Терри Невилл выглядел испуганным. Эд же казался мрачным и обеспокоенным. Не знаю почему, но я был в благодушном настроении.
— Раскалывайтесь, — предложил я Терри Невиллу. — Вы убили девушку? Или она утонула случайно, а вы убежали, чтобы не быть замешанным в этом деле? Или же вы придумали более удачное объяснение?
— Скажу вам правду. Я не убивал ее. Даже не знал, что она мертва. Но я был там вчера во второй половине дня. Мы вместе загорали на плоту, когда над нами появился самолет. Он летал очень низко, и я уехал, потому что не хотел, чтобы нас с ней видели.

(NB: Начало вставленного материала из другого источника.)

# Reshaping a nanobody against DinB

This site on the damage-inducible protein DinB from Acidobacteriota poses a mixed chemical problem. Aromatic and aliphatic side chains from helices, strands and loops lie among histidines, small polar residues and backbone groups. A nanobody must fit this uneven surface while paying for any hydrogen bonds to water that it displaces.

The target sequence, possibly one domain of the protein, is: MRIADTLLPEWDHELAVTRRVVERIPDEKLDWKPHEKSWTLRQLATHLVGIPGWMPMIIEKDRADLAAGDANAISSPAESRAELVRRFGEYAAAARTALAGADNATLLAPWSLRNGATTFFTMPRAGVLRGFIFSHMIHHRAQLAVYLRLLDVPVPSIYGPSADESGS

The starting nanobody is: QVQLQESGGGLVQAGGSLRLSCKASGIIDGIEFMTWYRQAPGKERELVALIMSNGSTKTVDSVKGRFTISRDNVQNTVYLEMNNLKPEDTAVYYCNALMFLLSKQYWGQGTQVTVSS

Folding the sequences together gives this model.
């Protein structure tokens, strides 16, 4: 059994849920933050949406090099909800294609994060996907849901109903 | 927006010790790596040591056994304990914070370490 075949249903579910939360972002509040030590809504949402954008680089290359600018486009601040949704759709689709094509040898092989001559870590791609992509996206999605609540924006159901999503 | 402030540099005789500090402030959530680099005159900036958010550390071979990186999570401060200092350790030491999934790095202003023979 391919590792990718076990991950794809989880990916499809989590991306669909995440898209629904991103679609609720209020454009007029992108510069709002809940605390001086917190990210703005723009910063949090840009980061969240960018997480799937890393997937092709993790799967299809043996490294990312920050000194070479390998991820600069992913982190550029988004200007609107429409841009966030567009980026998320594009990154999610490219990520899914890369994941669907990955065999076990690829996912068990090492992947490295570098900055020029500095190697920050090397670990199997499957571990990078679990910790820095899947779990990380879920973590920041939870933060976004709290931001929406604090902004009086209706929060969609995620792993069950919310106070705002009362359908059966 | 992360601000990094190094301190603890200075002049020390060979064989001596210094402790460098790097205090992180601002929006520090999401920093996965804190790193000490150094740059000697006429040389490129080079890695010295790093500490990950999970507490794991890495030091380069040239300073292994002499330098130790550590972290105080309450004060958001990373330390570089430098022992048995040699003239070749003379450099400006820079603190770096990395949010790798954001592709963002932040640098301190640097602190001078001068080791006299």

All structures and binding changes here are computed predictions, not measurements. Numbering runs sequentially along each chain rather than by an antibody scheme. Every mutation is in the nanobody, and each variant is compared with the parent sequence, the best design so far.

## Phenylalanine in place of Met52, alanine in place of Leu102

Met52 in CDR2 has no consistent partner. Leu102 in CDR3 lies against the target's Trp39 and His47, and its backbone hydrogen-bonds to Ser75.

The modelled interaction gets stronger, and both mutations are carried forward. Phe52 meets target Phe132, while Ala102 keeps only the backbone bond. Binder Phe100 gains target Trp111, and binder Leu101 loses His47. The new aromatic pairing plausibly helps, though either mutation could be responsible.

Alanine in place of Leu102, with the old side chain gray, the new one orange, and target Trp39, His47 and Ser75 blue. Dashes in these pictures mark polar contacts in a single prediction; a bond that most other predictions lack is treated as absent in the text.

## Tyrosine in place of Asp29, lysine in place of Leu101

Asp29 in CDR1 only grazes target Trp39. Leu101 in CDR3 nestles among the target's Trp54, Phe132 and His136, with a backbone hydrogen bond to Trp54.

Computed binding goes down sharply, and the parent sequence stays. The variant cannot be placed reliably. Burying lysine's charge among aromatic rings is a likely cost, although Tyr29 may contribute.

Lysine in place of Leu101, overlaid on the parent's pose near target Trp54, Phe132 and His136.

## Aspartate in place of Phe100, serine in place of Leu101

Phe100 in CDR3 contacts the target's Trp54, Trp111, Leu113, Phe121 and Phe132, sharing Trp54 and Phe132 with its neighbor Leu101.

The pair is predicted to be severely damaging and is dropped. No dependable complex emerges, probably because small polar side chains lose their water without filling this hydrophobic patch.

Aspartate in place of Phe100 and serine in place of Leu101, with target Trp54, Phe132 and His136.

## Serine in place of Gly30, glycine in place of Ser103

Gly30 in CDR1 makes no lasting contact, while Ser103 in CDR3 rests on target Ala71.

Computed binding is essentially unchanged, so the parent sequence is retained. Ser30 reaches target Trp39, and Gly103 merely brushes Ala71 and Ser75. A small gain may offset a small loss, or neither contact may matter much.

— Вы хотите сказать, что на плоту вы не только загорали?
— Вы правы. Этот самолет вначале летел на большой высоте, потом сделал круг и спустился очень низко. Я подумал, что летчик узнал меня и хочет нас сфотографировать или что-то в этом роде.
— А что это был за самолет?
— Не знаю. Кажется, военный самолет, истребитель. Это был одноместный самолет голубого цвета. Я не разбираюсь в военных самолетах.

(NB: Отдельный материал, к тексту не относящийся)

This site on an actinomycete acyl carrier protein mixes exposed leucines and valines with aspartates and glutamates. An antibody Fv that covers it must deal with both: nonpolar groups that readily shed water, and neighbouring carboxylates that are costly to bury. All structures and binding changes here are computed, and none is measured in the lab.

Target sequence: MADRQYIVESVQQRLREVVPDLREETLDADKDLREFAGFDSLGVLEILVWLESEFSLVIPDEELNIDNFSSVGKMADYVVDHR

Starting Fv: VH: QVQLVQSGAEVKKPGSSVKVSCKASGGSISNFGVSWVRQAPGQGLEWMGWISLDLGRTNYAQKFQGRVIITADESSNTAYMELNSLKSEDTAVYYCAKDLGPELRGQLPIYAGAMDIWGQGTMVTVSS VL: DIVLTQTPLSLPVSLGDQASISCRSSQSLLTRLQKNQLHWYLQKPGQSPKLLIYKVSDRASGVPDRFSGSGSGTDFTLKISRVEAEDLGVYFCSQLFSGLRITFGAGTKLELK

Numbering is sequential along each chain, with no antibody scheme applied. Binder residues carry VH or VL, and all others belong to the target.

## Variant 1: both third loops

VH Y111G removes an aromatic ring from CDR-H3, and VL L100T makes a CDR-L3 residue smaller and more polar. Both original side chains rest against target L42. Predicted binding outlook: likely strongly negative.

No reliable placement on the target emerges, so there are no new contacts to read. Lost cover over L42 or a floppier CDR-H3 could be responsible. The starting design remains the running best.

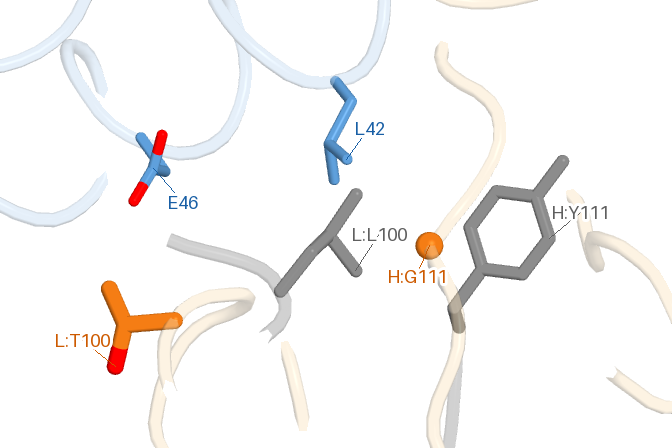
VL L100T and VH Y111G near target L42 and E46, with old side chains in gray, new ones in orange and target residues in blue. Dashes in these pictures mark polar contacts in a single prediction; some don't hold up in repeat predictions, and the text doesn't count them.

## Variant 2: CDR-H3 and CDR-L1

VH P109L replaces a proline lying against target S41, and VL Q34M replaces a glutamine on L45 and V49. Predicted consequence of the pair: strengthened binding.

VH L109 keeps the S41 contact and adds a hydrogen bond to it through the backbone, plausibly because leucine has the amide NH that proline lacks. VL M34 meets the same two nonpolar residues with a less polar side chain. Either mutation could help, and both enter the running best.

— А как вела себя Юна Сэнд, когда вы собрались уходить?
— Не знаю. Я поплыл к берегу, оделся, сел в машину и уехал. Но с ней было все в порядке, когда я ее оставил. Было бы ужасно, если бы я оказался втянутым в это дело, мистер...
— Арчер.
— Мистер Арчер, извините нас, если мы причинили вам боль. Я бы хотел как-то возместить ущерб... — Он вынул бумажник.
Его ровный невыразительный хныкающий тон наводил на меня скуку. И его бумажник тоже. Мне вообще стало скучно.
— Я вовсе не собираюсь портить вашу блестящую карьеру, мистер Невилл. Хотел бы немного испортить вашу прекрасную физиономию, но с этим можно подождать. Пока у меня не будет данных, указывающих на то, что вы лжете, я буду молчать. А тем временем посмотрим, что скажет судебно-медицинский эксперт.
Они отвезли меня обратно к ресторану «Рональде», где была запаркована моя машина, всячески передо мной извиняясь. Я пожелал им спокойной ночи, потирая свой затылок таким образом, чтобы они не могли этого не заметить. Мне захотелось сделать еще кое-что, но я воздержался.
* * *
Когда вернулся в Санта-Барбару, судебно-медицинский эксперт как раз занимался Юной. Он сказал, что на теле нет следов насилия, а в легких и желудке очень мало воды. Но из десяти утопленников у одного бывают такие признаки.
Я не знал об этом и попросил его объяснить поподробнее.
— Внезапное попадание воды в легкие может вызвать резкий спазм гортани, и человек задыхается. Так обычно случается, когда жертва оказывается в воде лицом вверх и вода попадает в ноздри. Этому способствует эмоциональный или нервный шок. Все это могло произойти таким образом. А может быть, и нет.
— Черт, — сказал я. — Она могла и не быть мертвой.